● **TASK INSTRUCTIONS**:
Verbatim, and with nothing else, reproduce the data below from its first line through the line containing "16, 4: 296969905190939906190696537009091959409801".

Dataset excerpts
⟨

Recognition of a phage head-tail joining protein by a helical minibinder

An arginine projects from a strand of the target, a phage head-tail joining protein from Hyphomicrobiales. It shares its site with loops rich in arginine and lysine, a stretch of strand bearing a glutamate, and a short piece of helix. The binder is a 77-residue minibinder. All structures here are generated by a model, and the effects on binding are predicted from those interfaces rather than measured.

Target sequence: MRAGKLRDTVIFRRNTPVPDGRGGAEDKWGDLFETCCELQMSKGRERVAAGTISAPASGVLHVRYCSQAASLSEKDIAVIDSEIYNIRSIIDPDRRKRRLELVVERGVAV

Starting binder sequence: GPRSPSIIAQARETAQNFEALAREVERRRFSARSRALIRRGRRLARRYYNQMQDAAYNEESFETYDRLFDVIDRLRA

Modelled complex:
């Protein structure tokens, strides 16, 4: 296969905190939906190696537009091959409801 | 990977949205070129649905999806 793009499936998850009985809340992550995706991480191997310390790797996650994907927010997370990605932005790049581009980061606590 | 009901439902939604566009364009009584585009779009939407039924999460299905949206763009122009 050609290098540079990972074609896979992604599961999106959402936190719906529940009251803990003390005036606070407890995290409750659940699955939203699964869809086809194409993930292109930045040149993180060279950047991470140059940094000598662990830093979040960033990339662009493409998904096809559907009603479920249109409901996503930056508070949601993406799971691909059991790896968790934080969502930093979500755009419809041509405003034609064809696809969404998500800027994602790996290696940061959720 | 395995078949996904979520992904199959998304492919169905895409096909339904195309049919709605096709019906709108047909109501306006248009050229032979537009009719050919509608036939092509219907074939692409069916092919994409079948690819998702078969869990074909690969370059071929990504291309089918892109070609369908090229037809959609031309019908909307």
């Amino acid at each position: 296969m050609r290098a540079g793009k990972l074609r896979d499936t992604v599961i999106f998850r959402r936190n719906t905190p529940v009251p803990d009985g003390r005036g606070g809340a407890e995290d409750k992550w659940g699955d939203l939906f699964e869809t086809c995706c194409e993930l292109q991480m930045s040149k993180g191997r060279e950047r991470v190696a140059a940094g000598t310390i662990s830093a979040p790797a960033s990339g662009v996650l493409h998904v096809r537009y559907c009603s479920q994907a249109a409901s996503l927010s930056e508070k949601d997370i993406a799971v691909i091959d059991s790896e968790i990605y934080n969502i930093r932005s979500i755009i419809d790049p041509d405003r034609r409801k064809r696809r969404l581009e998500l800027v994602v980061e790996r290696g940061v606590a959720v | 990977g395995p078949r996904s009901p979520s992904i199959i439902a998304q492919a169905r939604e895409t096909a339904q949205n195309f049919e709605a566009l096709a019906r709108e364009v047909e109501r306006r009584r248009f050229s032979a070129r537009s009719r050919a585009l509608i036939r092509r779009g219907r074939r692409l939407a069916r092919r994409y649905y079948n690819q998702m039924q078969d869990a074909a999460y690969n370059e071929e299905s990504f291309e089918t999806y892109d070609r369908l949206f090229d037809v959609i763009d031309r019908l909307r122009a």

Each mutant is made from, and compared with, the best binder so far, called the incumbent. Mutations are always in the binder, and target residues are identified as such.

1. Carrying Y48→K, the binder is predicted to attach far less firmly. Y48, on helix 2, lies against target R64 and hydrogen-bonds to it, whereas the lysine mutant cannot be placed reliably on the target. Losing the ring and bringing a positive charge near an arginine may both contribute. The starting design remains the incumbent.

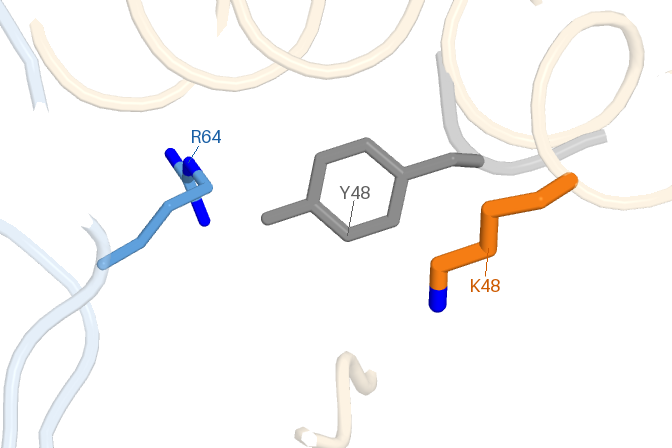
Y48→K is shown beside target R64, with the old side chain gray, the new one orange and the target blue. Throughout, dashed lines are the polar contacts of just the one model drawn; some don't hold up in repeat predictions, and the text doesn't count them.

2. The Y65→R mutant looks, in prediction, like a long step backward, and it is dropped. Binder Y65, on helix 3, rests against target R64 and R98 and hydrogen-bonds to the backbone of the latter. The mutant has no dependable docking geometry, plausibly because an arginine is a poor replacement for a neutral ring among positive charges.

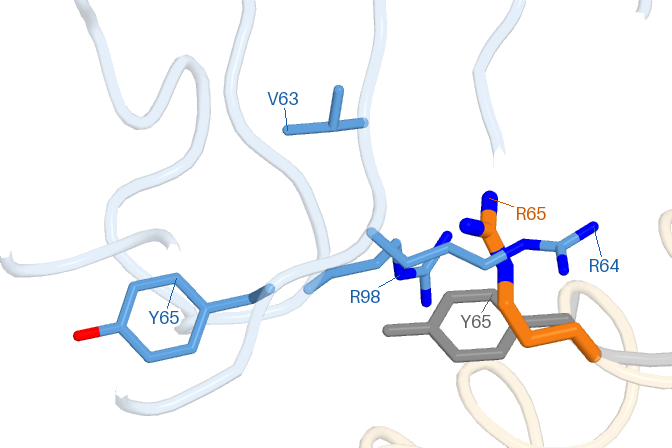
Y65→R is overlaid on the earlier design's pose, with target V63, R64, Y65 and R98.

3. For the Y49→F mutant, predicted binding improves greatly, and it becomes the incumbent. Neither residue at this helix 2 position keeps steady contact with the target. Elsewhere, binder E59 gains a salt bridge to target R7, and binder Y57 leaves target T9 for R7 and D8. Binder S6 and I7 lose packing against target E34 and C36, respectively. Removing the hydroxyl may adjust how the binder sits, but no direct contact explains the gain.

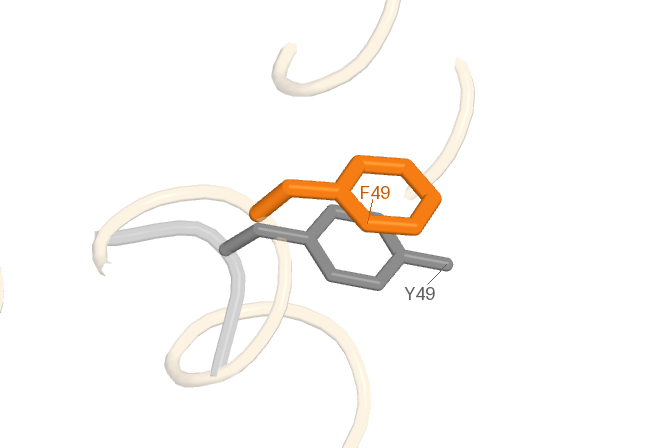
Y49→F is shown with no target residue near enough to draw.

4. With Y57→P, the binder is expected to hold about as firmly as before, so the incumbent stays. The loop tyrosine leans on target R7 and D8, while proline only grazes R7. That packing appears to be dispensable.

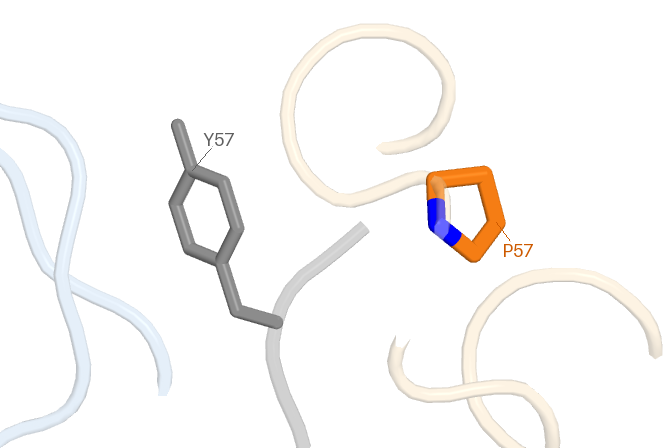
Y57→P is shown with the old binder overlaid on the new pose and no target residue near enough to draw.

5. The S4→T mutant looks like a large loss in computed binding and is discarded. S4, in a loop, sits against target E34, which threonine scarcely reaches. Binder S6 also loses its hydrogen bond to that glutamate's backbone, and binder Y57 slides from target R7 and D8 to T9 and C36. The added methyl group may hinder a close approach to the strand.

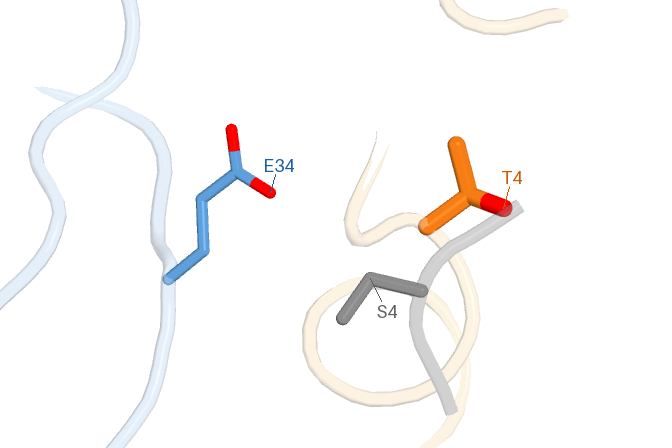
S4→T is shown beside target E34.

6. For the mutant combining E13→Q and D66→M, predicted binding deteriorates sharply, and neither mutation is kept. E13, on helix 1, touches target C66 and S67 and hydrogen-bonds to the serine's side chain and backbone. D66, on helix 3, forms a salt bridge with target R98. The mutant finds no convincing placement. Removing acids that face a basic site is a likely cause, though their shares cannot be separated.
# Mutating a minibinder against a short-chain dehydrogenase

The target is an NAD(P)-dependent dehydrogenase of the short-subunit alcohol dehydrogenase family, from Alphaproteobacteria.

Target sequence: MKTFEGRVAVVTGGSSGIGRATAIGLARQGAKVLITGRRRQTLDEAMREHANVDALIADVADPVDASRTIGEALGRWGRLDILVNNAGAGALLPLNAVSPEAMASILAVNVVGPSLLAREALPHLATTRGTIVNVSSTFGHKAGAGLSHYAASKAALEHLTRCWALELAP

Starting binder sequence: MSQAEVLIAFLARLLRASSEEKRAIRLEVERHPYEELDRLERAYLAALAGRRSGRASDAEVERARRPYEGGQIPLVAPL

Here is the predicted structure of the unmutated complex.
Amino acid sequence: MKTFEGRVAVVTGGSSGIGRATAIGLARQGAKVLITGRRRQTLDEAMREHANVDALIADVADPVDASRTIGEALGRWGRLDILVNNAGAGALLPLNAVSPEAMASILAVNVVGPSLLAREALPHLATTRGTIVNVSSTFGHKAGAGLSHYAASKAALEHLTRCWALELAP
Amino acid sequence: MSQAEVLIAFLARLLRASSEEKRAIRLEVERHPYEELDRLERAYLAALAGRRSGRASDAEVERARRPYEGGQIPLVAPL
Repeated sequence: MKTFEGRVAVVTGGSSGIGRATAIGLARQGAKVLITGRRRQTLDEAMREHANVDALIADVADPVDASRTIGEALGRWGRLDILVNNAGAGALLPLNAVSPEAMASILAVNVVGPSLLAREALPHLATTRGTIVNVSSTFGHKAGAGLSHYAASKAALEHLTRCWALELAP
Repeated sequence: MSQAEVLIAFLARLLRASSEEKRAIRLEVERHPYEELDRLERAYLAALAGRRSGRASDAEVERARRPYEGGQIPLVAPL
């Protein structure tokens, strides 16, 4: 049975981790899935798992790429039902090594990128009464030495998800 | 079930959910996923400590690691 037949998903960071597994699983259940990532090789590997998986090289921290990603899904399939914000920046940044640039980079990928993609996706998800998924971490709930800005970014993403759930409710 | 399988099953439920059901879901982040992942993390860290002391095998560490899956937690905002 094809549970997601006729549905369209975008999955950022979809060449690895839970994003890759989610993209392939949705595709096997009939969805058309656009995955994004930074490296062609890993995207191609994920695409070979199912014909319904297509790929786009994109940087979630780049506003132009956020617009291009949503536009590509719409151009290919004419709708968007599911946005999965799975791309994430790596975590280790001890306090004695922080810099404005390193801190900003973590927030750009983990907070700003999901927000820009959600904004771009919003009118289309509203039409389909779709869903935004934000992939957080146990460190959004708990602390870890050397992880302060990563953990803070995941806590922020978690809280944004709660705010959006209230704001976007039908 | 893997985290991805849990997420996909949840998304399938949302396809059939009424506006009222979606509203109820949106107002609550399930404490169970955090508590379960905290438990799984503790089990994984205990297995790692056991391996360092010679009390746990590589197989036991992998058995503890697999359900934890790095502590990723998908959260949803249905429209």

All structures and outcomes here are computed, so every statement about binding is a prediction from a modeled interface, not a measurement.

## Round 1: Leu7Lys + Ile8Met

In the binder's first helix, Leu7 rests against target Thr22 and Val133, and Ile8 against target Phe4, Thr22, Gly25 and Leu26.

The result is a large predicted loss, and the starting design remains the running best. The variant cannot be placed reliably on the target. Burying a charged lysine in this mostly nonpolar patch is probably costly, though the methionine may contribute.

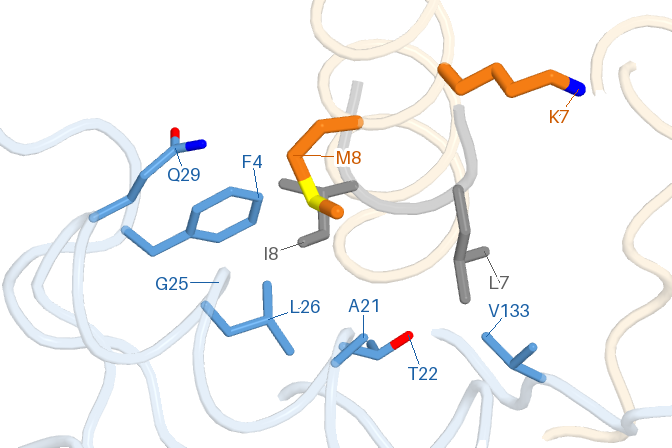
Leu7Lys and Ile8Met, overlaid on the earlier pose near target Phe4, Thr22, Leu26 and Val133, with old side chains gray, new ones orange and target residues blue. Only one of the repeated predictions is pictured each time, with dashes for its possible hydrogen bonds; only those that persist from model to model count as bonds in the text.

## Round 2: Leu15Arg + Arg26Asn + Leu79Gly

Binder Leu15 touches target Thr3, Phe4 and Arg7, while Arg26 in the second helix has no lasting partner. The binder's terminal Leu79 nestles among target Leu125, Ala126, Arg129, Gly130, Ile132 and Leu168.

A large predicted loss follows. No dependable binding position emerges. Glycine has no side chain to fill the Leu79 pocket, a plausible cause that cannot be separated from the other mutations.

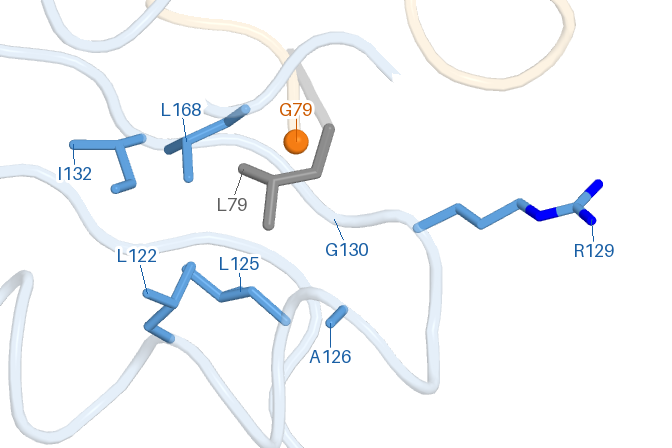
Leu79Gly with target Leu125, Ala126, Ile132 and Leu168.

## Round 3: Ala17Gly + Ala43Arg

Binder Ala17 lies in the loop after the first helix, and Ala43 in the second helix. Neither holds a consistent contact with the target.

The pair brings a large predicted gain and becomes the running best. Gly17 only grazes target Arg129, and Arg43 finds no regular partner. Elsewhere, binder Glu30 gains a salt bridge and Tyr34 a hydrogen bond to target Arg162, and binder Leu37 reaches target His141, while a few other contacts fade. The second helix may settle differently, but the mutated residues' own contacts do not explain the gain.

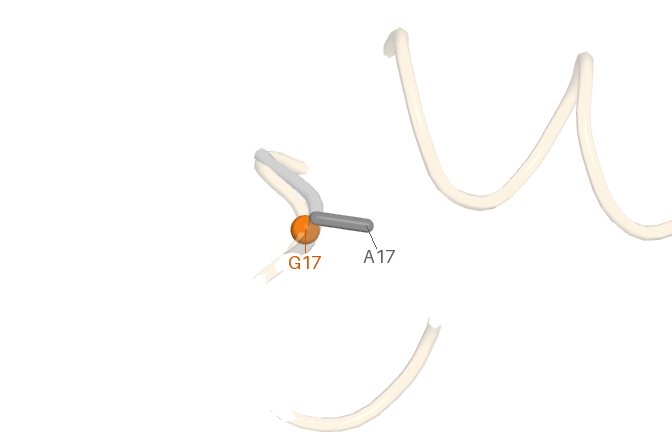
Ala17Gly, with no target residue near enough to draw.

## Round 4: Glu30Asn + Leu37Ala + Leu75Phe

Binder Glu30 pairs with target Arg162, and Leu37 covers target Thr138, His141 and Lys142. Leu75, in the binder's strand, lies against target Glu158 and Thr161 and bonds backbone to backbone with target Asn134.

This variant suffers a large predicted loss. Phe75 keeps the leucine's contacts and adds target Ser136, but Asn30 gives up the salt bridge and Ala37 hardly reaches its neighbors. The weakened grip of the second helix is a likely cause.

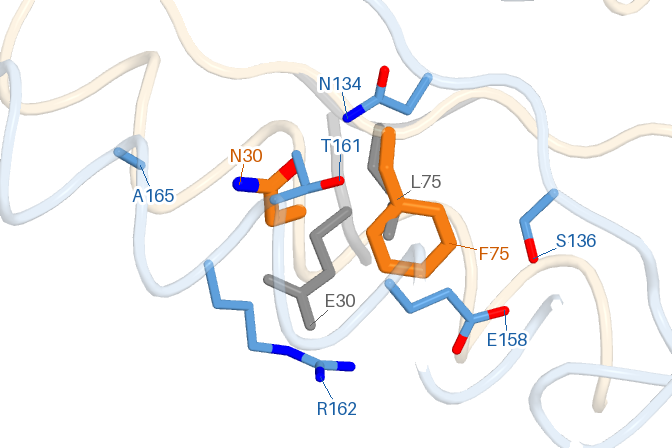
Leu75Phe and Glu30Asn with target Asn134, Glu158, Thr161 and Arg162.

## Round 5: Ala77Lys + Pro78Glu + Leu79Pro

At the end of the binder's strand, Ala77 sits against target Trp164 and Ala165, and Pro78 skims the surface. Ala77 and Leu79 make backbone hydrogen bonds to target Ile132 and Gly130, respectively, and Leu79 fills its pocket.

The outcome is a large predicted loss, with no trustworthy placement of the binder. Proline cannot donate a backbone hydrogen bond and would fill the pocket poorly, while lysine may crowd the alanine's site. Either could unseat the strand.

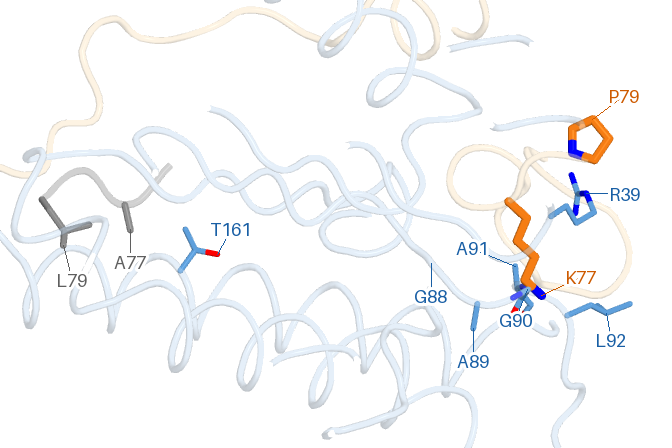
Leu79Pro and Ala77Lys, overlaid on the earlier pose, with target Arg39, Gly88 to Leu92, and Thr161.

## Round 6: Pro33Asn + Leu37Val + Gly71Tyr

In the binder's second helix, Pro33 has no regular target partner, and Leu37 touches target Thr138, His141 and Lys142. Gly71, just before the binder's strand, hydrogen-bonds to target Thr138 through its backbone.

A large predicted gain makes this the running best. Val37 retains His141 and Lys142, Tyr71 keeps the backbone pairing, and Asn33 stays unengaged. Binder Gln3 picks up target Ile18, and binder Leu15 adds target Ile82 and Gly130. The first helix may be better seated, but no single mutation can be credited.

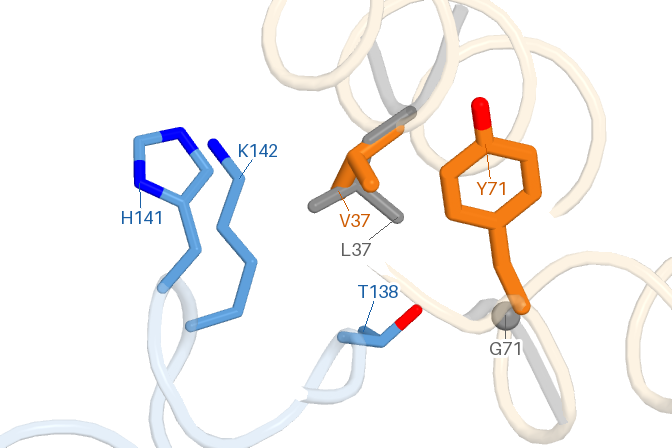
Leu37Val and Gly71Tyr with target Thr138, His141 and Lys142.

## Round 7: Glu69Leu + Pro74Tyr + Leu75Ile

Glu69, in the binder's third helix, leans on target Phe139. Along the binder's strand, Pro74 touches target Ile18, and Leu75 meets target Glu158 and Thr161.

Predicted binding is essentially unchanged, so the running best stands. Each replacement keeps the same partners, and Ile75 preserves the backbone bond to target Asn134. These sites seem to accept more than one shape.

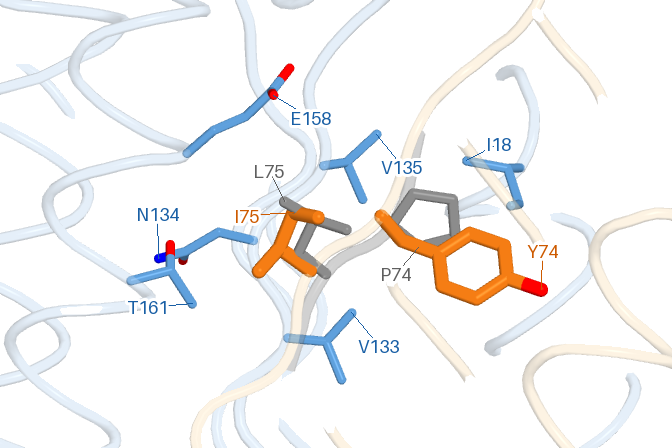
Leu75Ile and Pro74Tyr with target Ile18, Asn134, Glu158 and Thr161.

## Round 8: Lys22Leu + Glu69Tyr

⟩

● **WRITTEN ANSWER**:
Recognition of a phage head-tail joining protein by a helical minibinder

An arginine projects from a strand of the target, a phage head-tail joining protein from Hyphomicrobiales. It shares its site with loops rich in arginine and lysine, a stretch of strand bearing a glutamate, and a short piece of helix. The binder is a 77-residue minibinder. All structures here are generated by a model, and the effects on binding are predicted from those interfaces rather than measured.

Target sequence: MRAGKLRDTVIFRRNTPVPDGRGGAEDKWGDLFETCCELQMSKGRERVAAGTISAPASGVLHVRYCSQAASLSEKDIAVIDSEIYNIRSIIDPDRRKRRLELVVERGVAV

Starting binder sequence: GPRSPSIIAQARETAQNFEALAREVERRRFSARSRALIRRGRRLARRYYNQMQDAAYNEESFETYDRLFDVIDRLRA

Modelled complex:
């Protein structure tokens, strides 16, 4: 296969905190939906190696537009091959409801 | 990977949205070129649905999806 793009499936998850009985809340992550995706991480191997310390790797996650994907927010997370990605932005790049581009980061606590 | 009901439902939604566009364009009584585009779009939407039924999460299905949206763009122009 050609290098540079990972074609896979992604599961999106959402936190719906529940009251803990003390005036606070407890995290409750659940699955939203699964869809086809194409993930292109930045040149993180060279950047991470140059940094000598662990830093979040960033990339662009493409998904096809559907009603479920249109409901996503930056508070949601993406799971691909059991790896968790934080969502930093979500755009419809041509405003034609064809696809969404998500800027994602790996290696940061959720 | 395995078949996904979520992904199959998304492919169905895409096909339904195309049919709605096709019906709108047909109501306006248009050229032979537009009719050919509608036939092509219907074939692409069916092919994409079948690819998702078969869990074909690969370059071929990504291309089918892109070609369908090229037809959609031309019908909307």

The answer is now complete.